In the entries that follow, how many lines hold the string "loop"? Give only that number.

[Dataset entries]
Content starts

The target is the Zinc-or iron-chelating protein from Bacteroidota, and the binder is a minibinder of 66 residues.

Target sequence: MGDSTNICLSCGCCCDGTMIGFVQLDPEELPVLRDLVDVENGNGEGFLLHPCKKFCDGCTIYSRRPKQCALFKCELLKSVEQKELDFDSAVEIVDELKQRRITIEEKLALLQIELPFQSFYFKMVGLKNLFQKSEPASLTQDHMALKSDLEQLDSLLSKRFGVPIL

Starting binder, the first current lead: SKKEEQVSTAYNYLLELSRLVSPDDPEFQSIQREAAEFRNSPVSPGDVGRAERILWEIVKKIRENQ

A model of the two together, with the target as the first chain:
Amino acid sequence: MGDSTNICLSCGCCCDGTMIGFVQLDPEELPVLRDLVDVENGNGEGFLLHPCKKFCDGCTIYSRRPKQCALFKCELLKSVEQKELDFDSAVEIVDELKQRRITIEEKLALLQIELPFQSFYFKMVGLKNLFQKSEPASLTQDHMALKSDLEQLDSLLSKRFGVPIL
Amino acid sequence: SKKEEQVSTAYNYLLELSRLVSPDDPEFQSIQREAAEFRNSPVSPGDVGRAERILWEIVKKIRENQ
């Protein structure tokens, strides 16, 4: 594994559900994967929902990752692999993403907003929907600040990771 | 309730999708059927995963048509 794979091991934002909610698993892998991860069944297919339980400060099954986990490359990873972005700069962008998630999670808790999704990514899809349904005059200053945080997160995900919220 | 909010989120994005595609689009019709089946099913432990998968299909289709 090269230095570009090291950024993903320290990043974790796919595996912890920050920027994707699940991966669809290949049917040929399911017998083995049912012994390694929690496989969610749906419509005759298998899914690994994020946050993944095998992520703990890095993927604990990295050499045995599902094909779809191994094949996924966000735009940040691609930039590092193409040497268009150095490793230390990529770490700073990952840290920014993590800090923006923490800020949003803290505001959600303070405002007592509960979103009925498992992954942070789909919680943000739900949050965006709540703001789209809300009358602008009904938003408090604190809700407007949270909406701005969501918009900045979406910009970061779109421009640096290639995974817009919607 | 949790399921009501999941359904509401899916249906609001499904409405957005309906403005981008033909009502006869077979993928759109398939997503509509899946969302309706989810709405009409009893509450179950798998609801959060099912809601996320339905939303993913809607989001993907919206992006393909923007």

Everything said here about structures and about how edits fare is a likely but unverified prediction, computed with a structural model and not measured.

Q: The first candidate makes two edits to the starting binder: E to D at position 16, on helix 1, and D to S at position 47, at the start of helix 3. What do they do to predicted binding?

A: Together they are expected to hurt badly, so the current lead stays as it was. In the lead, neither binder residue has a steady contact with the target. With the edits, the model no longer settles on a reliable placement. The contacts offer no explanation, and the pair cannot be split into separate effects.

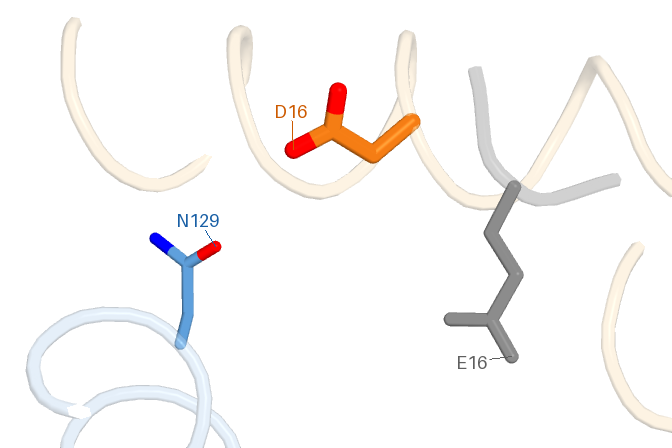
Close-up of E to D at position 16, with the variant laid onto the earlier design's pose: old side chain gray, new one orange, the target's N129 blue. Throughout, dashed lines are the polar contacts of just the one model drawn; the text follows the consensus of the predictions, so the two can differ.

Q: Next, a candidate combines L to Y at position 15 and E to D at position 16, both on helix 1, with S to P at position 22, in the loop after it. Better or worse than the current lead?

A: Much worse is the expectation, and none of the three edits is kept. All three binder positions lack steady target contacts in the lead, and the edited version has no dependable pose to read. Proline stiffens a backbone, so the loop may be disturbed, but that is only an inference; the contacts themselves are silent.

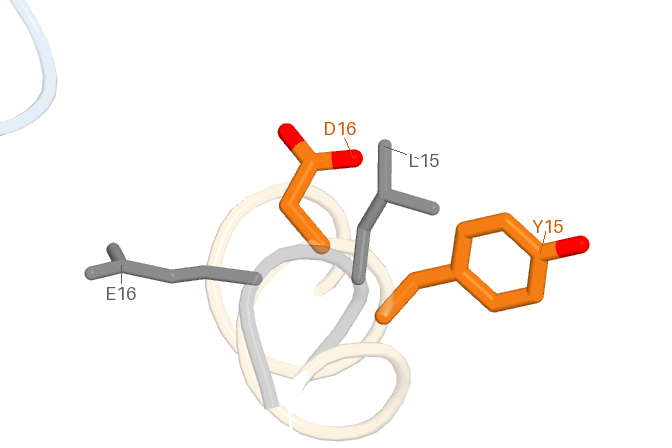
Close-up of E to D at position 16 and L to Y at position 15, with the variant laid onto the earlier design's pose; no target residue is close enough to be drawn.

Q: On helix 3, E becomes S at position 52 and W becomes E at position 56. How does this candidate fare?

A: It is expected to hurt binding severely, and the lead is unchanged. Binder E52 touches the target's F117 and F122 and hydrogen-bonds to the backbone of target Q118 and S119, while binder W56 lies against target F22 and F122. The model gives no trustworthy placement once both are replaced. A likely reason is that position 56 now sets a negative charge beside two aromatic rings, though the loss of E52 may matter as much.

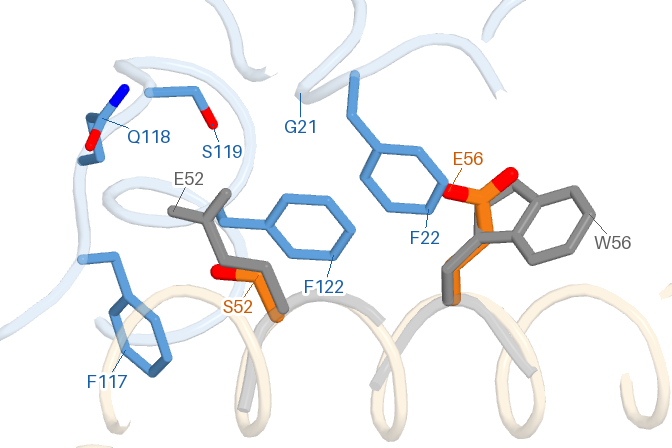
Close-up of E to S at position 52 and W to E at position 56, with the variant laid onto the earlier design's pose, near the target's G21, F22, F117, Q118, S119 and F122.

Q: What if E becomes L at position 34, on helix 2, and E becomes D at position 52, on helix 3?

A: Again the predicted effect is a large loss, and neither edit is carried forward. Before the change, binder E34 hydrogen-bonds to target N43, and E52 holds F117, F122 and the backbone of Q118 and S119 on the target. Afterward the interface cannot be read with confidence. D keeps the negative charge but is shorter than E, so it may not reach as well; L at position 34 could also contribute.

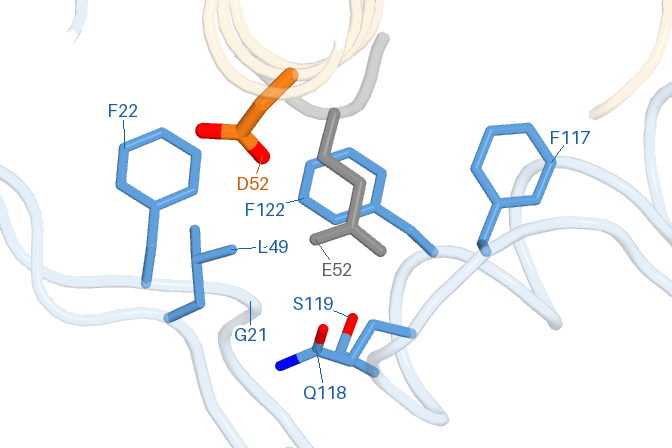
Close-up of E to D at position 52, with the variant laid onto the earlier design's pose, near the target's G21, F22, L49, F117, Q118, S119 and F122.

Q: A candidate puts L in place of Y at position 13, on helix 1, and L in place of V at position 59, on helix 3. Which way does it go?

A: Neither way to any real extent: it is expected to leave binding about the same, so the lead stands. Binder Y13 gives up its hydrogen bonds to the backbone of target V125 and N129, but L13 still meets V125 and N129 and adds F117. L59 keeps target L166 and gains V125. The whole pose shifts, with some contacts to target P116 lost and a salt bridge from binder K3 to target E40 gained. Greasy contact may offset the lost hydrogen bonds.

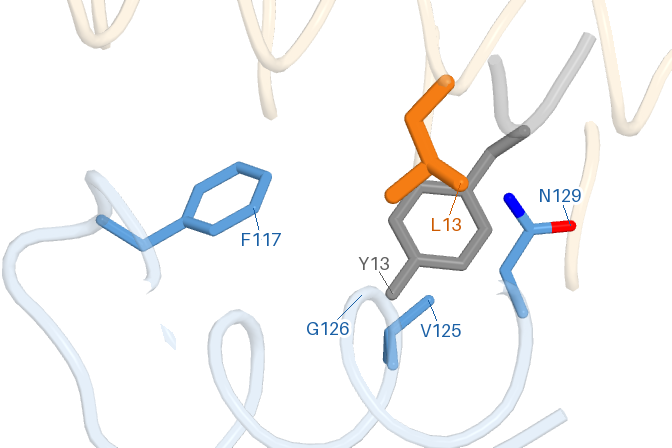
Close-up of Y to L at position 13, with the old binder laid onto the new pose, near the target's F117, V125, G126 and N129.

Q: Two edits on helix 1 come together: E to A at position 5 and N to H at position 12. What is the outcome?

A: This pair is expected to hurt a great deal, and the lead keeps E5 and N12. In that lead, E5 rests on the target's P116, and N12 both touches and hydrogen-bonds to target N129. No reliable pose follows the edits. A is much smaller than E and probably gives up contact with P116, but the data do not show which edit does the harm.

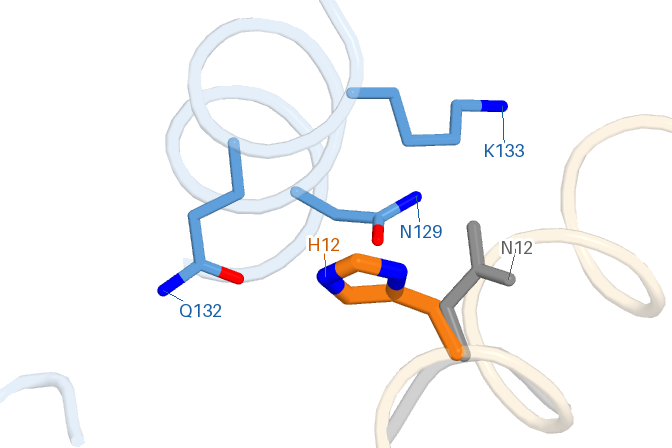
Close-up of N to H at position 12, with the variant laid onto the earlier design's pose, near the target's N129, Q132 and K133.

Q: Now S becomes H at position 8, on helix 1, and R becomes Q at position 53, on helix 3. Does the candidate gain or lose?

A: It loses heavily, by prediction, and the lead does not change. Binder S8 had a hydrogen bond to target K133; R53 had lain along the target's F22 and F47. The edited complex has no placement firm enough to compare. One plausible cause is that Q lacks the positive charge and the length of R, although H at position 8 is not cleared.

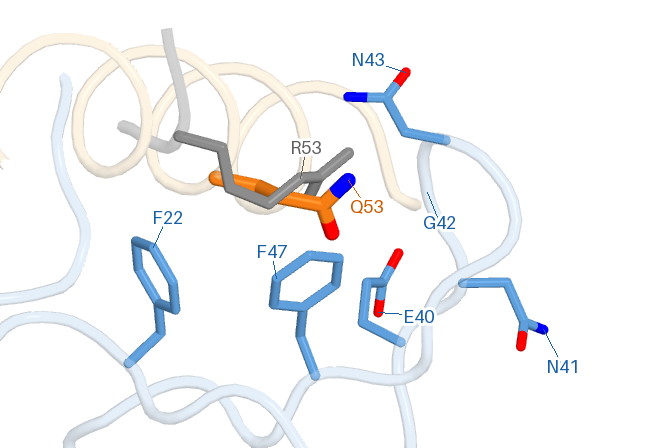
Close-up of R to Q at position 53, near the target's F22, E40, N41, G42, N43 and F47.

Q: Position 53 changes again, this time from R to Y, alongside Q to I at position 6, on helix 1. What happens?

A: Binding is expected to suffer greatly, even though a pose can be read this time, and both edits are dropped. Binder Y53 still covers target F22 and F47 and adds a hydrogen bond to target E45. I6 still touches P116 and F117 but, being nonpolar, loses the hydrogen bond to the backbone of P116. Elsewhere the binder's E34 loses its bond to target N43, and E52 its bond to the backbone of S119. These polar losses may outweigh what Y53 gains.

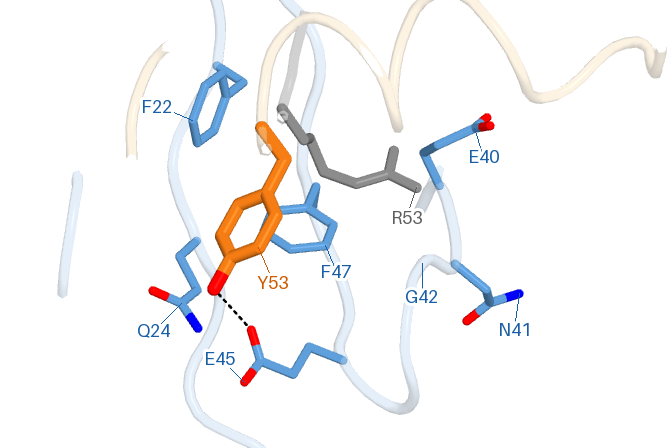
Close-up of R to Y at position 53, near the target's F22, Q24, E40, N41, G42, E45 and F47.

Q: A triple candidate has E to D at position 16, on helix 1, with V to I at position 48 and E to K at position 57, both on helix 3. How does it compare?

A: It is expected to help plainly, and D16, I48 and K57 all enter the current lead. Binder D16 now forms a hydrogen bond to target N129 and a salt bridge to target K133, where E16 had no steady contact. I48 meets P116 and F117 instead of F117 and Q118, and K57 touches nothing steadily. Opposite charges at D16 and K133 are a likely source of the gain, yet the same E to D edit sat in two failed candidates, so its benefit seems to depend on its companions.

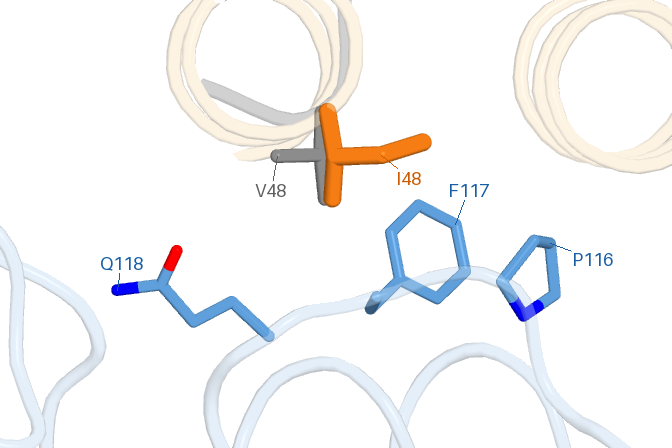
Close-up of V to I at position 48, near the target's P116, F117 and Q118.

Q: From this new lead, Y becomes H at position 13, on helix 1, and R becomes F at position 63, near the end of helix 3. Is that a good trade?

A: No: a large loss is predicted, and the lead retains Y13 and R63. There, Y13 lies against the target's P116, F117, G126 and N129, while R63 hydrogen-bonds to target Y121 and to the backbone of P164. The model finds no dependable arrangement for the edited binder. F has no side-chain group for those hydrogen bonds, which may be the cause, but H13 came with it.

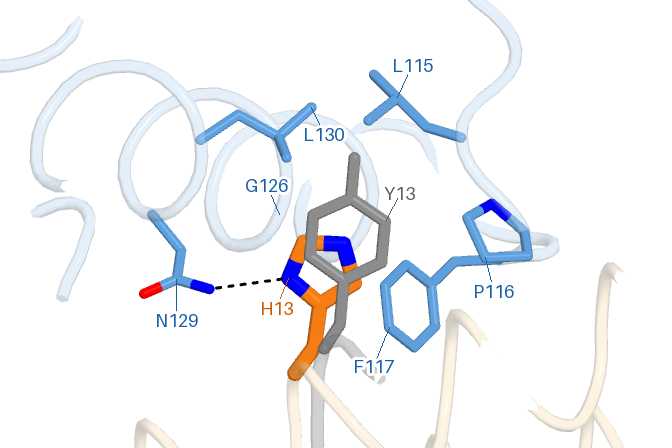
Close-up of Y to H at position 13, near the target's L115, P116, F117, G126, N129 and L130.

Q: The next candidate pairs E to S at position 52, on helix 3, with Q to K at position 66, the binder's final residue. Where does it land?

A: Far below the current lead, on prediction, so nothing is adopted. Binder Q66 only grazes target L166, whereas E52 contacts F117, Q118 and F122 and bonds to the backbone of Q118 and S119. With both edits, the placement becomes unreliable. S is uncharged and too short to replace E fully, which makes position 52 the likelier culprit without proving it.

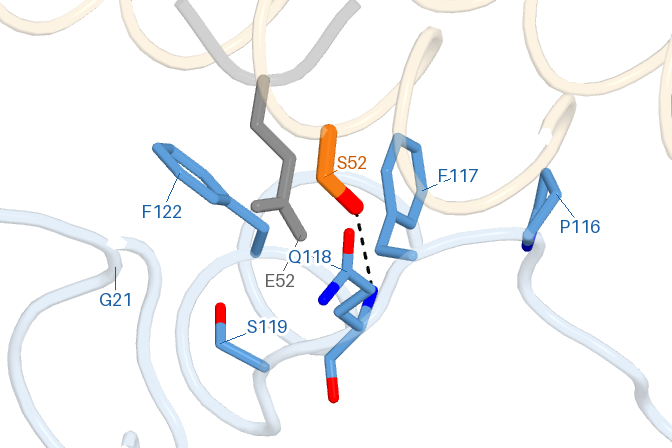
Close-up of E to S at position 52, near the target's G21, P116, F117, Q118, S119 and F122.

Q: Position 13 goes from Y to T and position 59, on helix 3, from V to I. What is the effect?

Content ends

[Exercise response]:
2